Private equity firm Ares Management Corp and Abu Dhabi’s state fund Mubadala have teamed up to form a joint venture that will invest around $1 billion in global credit secondaries.
Mubadala is anchoring the partnership that will initially deploy $1 billion in deals related to credit and secondaries. The allocation will be increased as the credit secondaries market expands, according to the announcement.
The newly established strategy is a natural extension of Ares’s credit and secondaries platforms, which respectively had approximately $214 billion and $22 billion in assets under management as of December 31, 2022.
It will also enhance Mubadala’s positioning within the secondaries credit market while enabling Ares to significantly scale its offering.
Since 2017, the two companies have established a long-standing relationship investing across the full spectrum of the credit sector.
Ares Management CEO Micheal Arougheti said, in a statement, the JV underscores “our view that private credit secondaries offer a compelling opportunity for investors seeking diversified exposure to the attractive return profile of private credit assets.”
2023 is expected to see heightened investor interest in private credit, infrastructure, and secondaries, according to Hamilton Lane’s 2023 Market Overview report released on Thursday.
In the secondaries market, supply has been outgrowing demand.
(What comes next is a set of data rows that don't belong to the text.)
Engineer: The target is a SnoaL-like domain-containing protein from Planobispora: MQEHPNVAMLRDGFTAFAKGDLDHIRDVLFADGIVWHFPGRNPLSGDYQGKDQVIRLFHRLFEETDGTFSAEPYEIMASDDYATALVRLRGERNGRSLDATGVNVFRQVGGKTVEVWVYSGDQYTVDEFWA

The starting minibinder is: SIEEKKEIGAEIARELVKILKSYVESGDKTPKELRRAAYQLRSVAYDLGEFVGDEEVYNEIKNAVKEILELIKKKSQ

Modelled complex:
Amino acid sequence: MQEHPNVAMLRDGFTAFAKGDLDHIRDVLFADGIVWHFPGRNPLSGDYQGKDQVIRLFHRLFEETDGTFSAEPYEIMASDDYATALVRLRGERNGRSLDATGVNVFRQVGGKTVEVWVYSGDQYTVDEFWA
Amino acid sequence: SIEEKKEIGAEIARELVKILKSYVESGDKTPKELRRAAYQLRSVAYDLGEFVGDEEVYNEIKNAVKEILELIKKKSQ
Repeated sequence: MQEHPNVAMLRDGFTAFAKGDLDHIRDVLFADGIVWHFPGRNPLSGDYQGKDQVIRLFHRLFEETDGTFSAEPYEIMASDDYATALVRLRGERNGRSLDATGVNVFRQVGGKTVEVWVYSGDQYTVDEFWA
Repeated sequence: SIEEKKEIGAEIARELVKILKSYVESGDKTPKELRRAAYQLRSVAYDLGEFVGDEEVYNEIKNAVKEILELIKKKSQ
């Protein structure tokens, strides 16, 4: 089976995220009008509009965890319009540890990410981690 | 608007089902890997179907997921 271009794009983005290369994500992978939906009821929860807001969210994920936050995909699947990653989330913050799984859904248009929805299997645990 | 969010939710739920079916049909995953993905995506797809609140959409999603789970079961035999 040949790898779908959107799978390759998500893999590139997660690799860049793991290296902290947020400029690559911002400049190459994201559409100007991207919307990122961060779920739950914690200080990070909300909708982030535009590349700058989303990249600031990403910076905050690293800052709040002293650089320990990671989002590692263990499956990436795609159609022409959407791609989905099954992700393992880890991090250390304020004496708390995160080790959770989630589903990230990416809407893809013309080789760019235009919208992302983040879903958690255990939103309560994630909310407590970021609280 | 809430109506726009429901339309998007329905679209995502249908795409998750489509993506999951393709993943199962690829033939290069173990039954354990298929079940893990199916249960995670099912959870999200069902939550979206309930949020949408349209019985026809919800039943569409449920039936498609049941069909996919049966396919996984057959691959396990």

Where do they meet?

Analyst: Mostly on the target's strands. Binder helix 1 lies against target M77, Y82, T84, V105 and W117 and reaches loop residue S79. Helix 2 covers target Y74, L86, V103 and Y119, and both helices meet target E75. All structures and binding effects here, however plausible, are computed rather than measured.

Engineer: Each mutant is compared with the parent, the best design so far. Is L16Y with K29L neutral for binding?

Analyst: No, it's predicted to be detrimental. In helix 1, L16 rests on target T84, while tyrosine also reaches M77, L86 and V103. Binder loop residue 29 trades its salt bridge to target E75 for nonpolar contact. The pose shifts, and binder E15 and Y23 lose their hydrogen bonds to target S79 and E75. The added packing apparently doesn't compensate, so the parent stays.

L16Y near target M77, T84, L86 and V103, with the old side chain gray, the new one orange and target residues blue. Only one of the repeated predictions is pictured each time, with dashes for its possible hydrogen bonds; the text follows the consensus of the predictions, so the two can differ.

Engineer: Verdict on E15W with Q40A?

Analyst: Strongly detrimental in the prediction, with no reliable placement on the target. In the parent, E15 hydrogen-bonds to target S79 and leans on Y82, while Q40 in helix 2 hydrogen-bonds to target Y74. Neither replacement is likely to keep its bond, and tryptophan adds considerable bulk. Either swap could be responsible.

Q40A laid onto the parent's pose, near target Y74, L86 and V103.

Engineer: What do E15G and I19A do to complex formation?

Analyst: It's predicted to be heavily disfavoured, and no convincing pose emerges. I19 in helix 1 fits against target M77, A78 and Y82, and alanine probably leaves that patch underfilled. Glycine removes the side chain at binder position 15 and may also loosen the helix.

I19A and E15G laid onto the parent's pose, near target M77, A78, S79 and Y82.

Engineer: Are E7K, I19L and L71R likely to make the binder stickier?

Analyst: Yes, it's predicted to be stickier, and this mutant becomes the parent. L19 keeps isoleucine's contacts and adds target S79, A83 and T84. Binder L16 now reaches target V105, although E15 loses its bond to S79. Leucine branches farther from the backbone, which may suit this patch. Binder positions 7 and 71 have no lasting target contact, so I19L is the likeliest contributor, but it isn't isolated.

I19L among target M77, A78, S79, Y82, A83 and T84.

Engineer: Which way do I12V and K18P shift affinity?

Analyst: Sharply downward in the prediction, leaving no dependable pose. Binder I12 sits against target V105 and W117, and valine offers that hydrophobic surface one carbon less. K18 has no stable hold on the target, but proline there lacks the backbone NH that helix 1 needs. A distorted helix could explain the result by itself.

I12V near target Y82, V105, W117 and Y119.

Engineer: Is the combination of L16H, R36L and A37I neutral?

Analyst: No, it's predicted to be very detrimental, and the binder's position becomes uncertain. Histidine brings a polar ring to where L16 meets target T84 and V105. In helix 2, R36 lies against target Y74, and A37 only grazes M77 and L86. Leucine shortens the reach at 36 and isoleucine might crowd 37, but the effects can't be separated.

The dynamic for buyers is likely to continue improving as more supply gradually hits the market, according to the report.
Alternative investment managers are also allocating more capital to the region, seeking to capture a new round of private debt and restructuring opportunities.
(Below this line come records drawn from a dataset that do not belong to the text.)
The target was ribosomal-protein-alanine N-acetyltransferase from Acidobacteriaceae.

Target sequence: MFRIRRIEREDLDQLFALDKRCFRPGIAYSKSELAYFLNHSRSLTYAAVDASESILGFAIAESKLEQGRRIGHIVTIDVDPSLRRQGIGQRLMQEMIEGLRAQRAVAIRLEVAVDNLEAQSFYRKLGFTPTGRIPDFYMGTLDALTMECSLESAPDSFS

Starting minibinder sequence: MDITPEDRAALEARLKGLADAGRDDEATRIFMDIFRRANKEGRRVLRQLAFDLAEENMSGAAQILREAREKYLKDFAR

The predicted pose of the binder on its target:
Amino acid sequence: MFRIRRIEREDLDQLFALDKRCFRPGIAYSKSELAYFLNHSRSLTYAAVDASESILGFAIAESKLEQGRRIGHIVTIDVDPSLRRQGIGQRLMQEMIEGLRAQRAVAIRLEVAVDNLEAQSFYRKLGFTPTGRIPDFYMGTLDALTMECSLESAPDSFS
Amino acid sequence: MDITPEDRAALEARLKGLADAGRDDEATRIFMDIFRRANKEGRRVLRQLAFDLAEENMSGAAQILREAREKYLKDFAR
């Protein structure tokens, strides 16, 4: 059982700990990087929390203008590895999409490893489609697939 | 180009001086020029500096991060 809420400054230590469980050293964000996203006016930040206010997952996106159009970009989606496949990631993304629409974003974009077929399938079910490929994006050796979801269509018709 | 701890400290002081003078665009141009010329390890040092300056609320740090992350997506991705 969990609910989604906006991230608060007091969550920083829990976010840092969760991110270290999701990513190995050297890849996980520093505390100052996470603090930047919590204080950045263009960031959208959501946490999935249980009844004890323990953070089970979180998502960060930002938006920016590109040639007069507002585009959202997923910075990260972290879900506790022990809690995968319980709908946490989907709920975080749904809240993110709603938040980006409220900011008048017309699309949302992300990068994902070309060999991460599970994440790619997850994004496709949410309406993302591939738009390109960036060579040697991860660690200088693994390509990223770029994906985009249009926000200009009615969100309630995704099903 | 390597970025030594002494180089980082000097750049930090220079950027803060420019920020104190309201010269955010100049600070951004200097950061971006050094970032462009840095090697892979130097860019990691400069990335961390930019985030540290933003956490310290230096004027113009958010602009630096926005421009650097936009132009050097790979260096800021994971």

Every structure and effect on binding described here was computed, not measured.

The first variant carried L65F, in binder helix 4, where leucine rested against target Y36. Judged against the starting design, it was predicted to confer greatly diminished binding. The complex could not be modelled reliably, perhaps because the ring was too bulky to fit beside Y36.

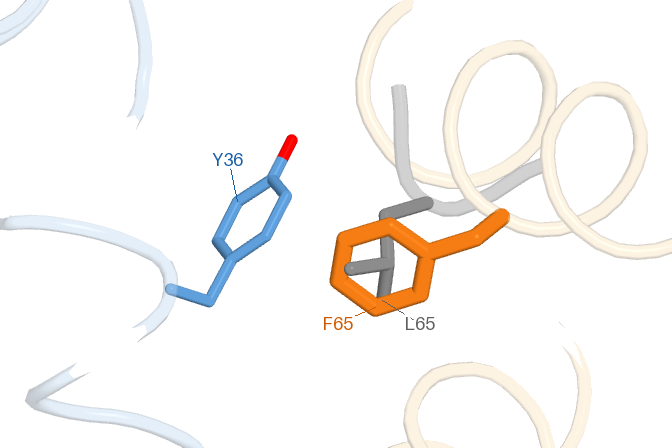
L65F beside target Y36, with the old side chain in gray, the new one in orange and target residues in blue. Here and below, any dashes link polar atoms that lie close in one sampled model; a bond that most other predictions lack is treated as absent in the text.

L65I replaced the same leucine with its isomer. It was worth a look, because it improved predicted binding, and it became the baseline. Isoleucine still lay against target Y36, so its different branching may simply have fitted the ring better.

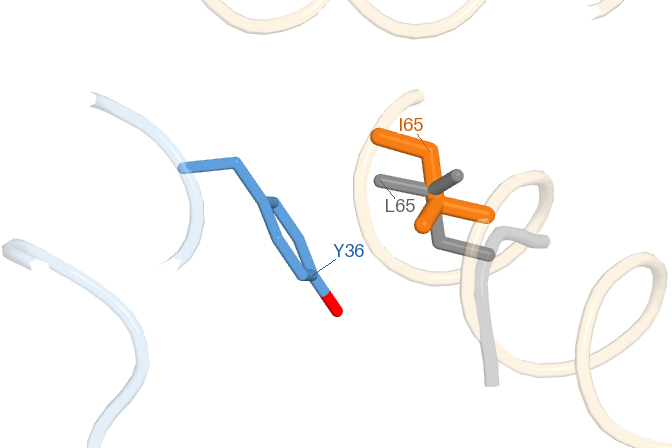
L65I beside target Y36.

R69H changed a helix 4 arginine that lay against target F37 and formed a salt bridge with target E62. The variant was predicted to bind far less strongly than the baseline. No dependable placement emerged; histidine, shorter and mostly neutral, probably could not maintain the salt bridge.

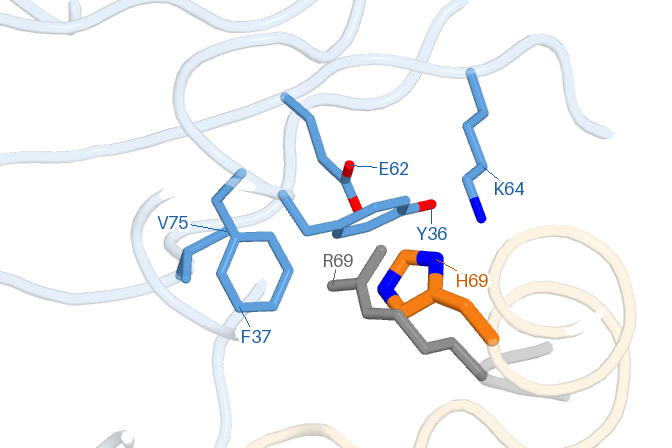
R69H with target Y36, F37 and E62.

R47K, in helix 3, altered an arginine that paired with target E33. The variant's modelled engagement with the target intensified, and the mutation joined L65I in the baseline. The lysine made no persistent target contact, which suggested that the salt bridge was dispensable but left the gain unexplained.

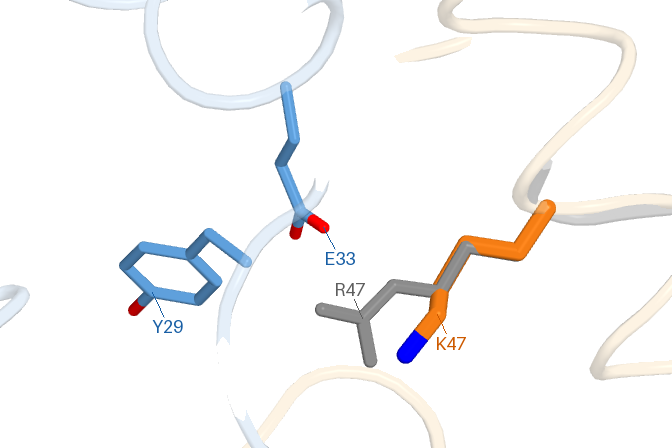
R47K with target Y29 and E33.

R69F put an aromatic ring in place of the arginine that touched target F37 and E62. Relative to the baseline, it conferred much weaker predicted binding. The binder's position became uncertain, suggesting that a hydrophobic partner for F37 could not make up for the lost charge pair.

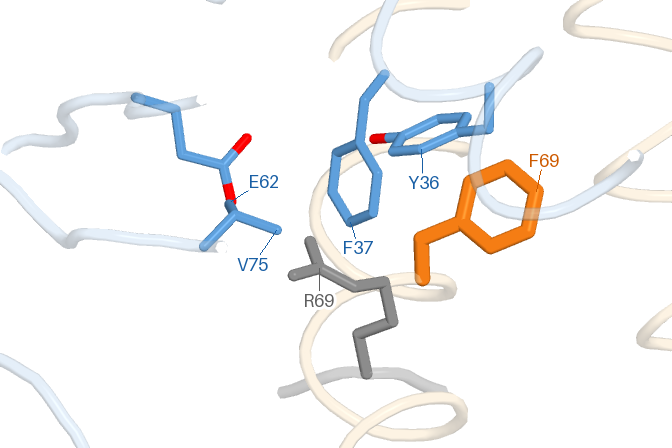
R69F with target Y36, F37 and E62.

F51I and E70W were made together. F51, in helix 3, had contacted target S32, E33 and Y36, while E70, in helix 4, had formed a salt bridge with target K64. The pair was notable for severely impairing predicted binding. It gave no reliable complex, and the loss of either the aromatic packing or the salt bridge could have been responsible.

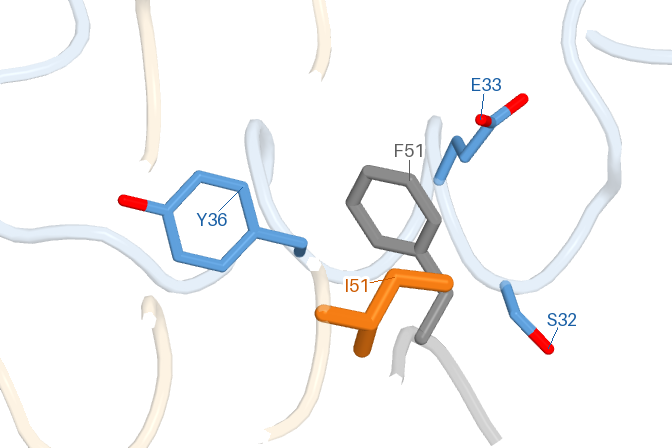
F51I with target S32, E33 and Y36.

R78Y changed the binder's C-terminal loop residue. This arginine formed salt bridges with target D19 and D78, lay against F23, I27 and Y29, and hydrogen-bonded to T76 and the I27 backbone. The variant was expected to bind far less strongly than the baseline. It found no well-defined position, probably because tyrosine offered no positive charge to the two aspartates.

A 2021 Preqin report noted that 44 private debt funds, comprising total assets under management of about $11 billion, were focused on Asia — up from 38 in 2020.
In January, Ares Management announced raising about $5 billion for an infrastructure debt fund that invests in data centres, telecom towers, ports, and utilities.
The new fund is the first infrastructure debt fund that Ares has raised following its acquisition of the infrastructure debt business of Sydney, Australia-based investment firm AMP Capital in February last year. AMP had previously raised four such funds.